◆ **THE PROBLEM**
Each entry below should be printed exactly, with every image left out.

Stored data

-------

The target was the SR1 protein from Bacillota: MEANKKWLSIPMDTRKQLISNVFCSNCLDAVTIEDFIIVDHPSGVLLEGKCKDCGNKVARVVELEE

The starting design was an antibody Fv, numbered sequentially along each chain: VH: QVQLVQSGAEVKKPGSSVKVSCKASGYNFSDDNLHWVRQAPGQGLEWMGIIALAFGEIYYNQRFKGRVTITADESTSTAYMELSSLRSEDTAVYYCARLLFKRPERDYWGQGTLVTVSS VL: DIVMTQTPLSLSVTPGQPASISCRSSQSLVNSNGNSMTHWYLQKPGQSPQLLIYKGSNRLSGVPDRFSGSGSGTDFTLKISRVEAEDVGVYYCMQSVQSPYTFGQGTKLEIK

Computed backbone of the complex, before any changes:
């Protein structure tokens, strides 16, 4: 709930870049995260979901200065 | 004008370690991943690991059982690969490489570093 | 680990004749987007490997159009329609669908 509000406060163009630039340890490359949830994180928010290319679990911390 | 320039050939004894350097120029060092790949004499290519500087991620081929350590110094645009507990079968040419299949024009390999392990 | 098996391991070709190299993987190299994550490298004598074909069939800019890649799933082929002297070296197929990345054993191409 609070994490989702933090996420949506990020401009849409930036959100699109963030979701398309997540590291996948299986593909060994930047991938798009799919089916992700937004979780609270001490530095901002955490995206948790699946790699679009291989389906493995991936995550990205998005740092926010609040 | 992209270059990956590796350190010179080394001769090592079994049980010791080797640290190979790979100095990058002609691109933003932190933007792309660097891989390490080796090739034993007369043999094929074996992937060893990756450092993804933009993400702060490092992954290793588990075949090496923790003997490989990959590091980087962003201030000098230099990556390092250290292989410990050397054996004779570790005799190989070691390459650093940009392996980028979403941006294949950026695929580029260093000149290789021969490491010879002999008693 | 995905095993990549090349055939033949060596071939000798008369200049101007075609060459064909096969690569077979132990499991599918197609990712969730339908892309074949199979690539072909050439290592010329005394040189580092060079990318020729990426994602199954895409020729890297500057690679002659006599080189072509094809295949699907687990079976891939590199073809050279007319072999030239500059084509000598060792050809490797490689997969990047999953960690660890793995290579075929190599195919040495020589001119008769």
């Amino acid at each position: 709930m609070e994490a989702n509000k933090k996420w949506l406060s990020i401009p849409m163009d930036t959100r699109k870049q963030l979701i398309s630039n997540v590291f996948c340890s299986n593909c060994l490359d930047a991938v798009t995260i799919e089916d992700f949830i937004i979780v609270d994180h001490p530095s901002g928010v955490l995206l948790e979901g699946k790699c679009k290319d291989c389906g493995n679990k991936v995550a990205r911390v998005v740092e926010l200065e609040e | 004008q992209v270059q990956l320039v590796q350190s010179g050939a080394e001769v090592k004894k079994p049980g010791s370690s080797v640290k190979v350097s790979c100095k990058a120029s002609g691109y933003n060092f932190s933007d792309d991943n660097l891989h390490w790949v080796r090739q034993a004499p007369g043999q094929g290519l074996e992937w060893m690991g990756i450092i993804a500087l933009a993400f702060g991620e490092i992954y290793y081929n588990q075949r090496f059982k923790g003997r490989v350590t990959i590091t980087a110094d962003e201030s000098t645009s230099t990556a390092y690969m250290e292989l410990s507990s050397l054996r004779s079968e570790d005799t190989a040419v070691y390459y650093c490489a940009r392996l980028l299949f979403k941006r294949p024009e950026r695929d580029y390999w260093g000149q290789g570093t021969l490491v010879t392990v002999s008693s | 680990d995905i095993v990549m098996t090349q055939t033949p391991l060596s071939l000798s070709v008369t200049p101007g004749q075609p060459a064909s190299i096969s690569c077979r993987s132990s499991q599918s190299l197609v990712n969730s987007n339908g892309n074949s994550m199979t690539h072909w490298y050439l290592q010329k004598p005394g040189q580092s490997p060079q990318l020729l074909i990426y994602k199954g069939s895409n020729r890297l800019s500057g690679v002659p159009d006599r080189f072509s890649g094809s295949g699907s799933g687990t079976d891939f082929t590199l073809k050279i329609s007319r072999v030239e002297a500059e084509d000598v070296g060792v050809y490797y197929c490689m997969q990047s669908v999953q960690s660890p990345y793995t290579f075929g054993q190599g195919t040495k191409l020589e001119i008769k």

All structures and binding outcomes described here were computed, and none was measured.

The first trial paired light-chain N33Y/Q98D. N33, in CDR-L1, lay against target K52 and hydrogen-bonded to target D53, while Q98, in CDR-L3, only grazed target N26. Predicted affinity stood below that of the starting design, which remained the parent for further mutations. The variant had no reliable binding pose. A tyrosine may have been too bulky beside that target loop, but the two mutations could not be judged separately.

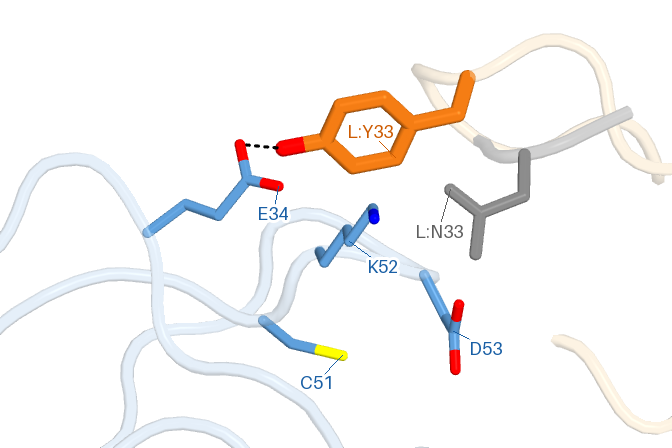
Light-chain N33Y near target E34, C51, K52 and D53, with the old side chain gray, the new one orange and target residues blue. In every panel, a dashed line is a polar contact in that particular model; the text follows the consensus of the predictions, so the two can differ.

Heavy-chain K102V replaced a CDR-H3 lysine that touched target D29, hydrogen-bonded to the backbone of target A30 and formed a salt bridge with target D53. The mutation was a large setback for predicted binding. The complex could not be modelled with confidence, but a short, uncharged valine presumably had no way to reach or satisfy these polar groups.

-------

◆ **YOUR SOLUTION**
The target was the SR1 protein from Bacillota: MEANKKWLSIPMDTRKQLISNVFCSNCLDAVTIEDFIIVDHPSGVLLEGKCKDCGNKVARVVELEE

The starting design was an antibody Fv, numbered sequentially along each chain: VH: QVQLVQSGAEVKKPGSSVKVSCKASGYNFSDDNLHWVRQAPGQGLEWMGIIALAFGEIYYNQRFKGRVTITADESTSTAYMELSSLRSEDTAVYYCARLLFKRPERDYWGQGTLVTVSS VL: DIVMTQTPLSLSVTPGQPASISCRSSQSLVNSNGNSMTHWYLQKPGQSPQLLIYKGSNRLSGVPDRFSGSGSGTDFTLKISRVEAEDVGVYYCMQSVQSPYTFGQGTKLEIK

Computed backbone of the complex, before any changes:
């Protein structure tokens, strides 16, 4: 709930870049995260979901200065 | 004008370690991943690991059982690969490489570093 | 680990004749987007490997159009329609669908 509000406060163009630039340890490359949830994180928010290319679990911390 | 320039050939004894350097120029060092790949004499290519500087991620081929350590110094645009507990079968040419299949024009390999392990 | 098996391991070709190299993987190299994550490298004598074909069939800019890649799933082929002297070296197929990345054993191409 609070994490989702933090996420949506990020401009849409930036959100699109963030979701398309997540590291996948299986593909060994930047991938798009799919089916992700937004979780609270001490530095901002955490995206948790699946790699679009291989389906493995991936995550990205998005740092926010609040 | 992209270059990956590796350190010179080394001769090592079994049980010791080797640290190979790979100095990058002609691109933003932190933007792309660097891989390490080796090739034993007369043999094929074996992937060893990756450092993804933009993400702060490092992954290793588990075949090496923790003997490989990959590091980087962003201030000098230099990556390092250290292989410990050397054996004779570790005799190989070691390459650093940009392996980028979403941006294949950026695929580029260093000149290789021969490491010879002999008693 | 995905095993990549090349055939033949060596071939000798008369200049101007075609060459064909096969690569077979132990499991599918197609990712969730339908892309074949199979690539072909050439290592010329005394040189580092060079990318020729990426994602199954895409020729890297500057690679002659006599080189072509094809295949699907687990079976891939590199073809050279007319072999030239500059084509000598060792050809490797490689997969990047999953960690660890793995290579075929190599195919040495020589001119008769």
């Amino acid at each position: 709930m609070e994490a989702n509000k933090k996420w949506l406060s990020i401009p849409m163009d930036t959100r699109k870049q963030l979701i398309s630039n997540v590291f996948c340890s299986n593909c060994l490359d930047a991938v798009t995260i799919e089916d992700f949830i937004i979780v609270d994180h001490p530095s901002g928010v955490l995206l948790e979901g699946k790699c679009k290319d291989c389906g493995n679990k991936v995550a990205r911390v998005v740092e926010l200065e609040e | 004008q992209v270059q990956l320039v590796q350190s010179g050939a080394e001769v090592k004894k079994p049980g010791s370690s080797v640290k190979v350097s790979c100095k990058a120029s002609g691109y933003n060092f932190s933007d792309d991943n660097l891989h390490w790949v080796r090739q034993a004499p007369g043999q094929g290519l074996e992937w060893m690991g990756i450092i993804a500087l933009a993400f702060g991620e490092i992954y290793y081929n588990q075949r090496f059982k923790g003997r490989v350590t990959i590091t980087a110094d962003e201030s000098t645009s230099t990556a390092y690969m250290e292989l410990s507990s050397l054996r004779s079968e570790d005799t190989a040419v070691y390459y650093c490489a940009r392996l980028l299949f979403k941006r294949p024009e950026r695929d580029y390999w260093g000149q290789g570093t021969l490491v010879t392990v002999s008693s | 680990d995905i095993v990549m098996t090349q055939t033949p391991l060596s071939l000798s070709v008369t200049p101007g004749q075609p060459a064909s190299i096969s690569c077979r993987s132990s499991q599918s190299l197609v990712n969730s987007n339908g892309n074949s994550m199979t690539h072909w490298y050439l290592q010329k004598p005394g040189q580092s490997p060079q990318l020729l074909i990426y994602k199954g069939s895409n020729r890297l800019s500057g690679v002659p159009d006599r080189f072509s890649g094809s295949g699907s799933g687990t079976d891939f082929t590199l073809k050279i329609s007319r072999v030239e002297a500059e084509d000598v070296g060792v050809y490797y197929c490689m997969q990047s669908v999953q960690s660890p990345y793995t290579f075929g054993q190599g195919t040495k191409l020589e001119i008769k």

All structures and binding outcomes described here were computed, and none was measured.

The first trial paired light-chain N33Y/Q98D. N33, in CDR-L1, lay against target K52 and hydrogen-bonded to target D53, while Q98, in CDR-L3, only grazed target N26. Predicted affinity stood below that of the starting design, which remained the parent for further mutations. The variant had no reliable binding pose. A tyrosine may have been too bulky beside that target loop, but the two mutations could not be judged separately.

Light-chain N33Y near target E34, C51, K52 and D53, with the old side chain gray, the new one orange and target residues blue. In every panel, a dashed line is a polar contact in that particular model; the text follows the consensus of the predictions, so the two can differ.

Heavy-chain K102V replaced a CDR-H3 lysine that touched target D29, hydrogen-bonded to the backbone of target A30 and formed a salt bridge with target D53. The mutation was a large setback for predicted binding. The complex could not be modelled with confidence, but a short, uncharged valine presumably had no way to reach or satisfy these polar groups.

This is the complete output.